Funny story on that: it neglected the first rule of this Congress, which is that this Congress is so utterly incompetent that they are hard-pressed to enter and leave the building without injuring themselves. "Rolling up their sleeves" on anything would end with half of Boehner's caucus somehow impaling themselves on their own cufflinks. True to form, immigration reform in the House has devolved into the one-man dog and pony show Steve King berating everyone who comes into earshot, and if there's been any credible progress on Congress even attempting a passable—not a good, but merely an actually enactable—budget, they've been exceedingly well hidden. If anything, I fear the
incompetent label is not enough: it implies they've been trying.
Fear not, however: America's most inept social club is on the cusp of its hard-earned August break. This would be different from the January, February, March, April, May, June and July breaks in that during the month of August they won't even pretend at doing business, which in the case of Darrell Issa marks a substantive improvement in things, but some cranks on both sides of the aisle have it in their heads that adjourning for over a month when they have not actually solved any of the critical problems that they were have supposed to solve by now (budget, cough) and that maybe the group does not actually deserve to leave work and go to summer camp.
Failing to adjourn has the potential to create a clunky August for both the House and Senate. Unless both chambers agree to leave, both would have to hold two pro forma sessions each week throughout August — forcing a few members and several House and Senate aides to show up each day for no reason.
However, the last time Congress voted against going on August break, it was an act of empty symbolism. Members held a boisterous vote to stay in session — in a sense, protesting their own failure to legislate — only to quietly adjourn for August just a few days later.

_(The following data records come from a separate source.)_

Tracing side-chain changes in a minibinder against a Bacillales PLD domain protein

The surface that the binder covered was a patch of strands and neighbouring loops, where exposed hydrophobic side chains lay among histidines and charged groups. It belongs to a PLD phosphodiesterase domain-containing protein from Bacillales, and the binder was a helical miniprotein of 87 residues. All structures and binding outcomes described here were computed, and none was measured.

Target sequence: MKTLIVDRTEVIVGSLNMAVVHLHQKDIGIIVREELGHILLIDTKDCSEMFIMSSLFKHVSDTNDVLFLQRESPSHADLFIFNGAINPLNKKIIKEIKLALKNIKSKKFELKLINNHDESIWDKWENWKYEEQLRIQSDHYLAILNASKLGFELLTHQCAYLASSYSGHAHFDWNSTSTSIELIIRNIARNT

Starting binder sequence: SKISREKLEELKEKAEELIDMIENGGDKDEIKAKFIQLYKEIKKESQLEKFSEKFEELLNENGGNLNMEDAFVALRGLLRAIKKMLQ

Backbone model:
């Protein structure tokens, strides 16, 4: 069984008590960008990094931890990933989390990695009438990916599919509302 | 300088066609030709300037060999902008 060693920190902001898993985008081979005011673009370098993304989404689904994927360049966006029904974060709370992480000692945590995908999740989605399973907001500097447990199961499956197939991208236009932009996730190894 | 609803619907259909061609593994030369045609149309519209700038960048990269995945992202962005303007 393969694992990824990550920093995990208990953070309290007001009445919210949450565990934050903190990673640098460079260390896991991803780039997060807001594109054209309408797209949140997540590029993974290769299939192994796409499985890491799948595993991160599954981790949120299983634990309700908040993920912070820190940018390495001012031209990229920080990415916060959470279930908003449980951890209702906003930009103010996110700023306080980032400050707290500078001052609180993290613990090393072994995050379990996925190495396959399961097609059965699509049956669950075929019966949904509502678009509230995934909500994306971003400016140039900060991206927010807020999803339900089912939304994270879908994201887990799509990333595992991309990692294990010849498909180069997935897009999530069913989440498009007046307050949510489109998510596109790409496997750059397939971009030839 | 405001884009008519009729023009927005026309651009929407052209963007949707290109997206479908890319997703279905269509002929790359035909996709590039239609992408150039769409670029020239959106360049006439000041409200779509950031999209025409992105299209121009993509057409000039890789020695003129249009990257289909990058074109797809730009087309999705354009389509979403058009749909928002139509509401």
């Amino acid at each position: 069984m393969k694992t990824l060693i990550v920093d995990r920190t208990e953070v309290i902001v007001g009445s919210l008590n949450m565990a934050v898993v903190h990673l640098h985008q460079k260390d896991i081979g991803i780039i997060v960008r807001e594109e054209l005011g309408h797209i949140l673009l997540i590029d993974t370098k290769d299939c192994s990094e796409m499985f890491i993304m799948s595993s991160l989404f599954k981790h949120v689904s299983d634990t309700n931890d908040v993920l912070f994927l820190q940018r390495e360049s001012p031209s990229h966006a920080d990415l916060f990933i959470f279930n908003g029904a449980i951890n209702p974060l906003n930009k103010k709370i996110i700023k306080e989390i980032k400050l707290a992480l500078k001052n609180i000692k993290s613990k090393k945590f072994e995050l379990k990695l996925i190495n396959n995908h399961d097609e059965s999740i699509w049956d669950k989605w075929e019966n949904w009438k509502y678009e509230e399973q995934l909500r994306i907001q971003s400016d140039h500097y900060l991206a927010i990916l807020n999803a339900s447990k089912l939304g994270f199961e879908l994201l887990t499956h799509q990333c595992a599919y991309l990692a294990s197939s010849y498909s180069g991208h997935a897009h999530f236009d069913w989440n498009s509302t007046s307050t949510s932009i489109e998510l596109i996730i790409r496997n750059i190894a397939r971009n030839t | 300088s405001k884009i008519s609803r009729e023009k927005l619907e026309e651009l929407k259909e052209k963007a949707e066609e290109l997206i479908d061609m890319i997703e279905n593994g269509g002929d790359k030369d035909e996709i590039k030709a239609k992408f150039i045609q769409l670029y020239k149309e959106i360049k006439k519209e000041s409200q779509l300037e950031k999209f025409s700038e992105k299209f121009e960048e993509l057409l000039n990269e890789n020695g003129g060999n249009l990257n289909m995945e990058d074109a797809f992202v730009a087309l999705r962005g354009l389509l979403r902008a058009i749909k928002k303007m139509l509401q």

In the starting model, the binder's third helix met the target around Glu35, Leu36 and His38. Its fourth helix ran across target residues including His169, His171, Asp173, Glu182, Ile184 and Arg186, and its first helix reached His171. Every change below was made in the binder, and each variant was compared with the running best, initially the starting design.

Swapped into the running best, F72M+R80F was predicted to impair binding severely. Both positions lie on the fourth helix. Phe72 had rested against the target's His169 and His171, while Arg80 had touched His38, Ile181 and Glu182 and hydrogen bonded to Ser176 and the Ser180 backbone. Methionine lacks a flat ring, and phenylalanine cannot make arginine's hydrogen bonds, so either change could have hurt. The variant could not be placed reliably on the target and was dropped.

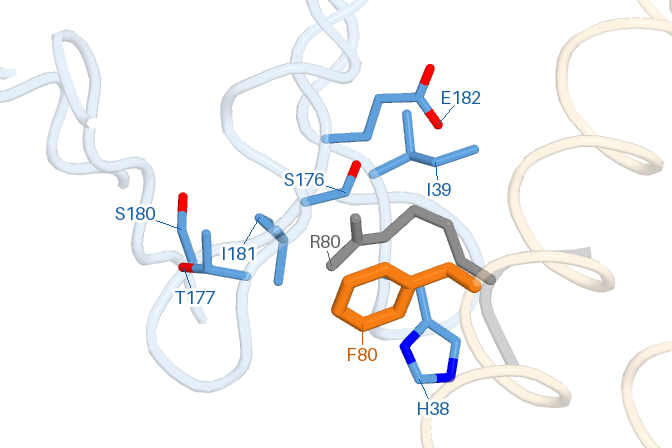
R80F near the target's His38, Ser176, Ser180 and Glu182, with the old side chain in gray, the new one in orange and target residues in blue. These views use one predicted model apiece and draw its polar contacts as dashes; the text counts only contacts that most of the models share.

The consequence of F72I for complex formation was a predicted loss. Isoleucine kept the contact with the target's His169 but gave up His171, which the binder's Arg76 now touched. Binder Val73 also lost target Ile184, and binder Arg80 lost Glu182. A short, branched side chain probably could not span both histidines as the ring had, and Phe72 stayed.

Note that the choices being contemplated are between adjourning and holding pro-forma sessions with a skeleton crew of members; actually using the time to accomplish something is a unicorn fart of an idea, and not one that is even in the cards. Among other things, House Republicans have been planning for a summer of crackpot
social media networking and town hall question-planting to rally their base against Obamacare, gin up outrage against the already-debunked "IRS scandal" and to argue against the very idea of government needing to spend money at all, and you can't ask them to give
that up. You don't want to know how much time and cash has been put into finding just the right hashtags for those things, and I think that's a
little more important than coming up with a national budget.
I mean, hashtags, people. That's some top-notch gubberminting, right there.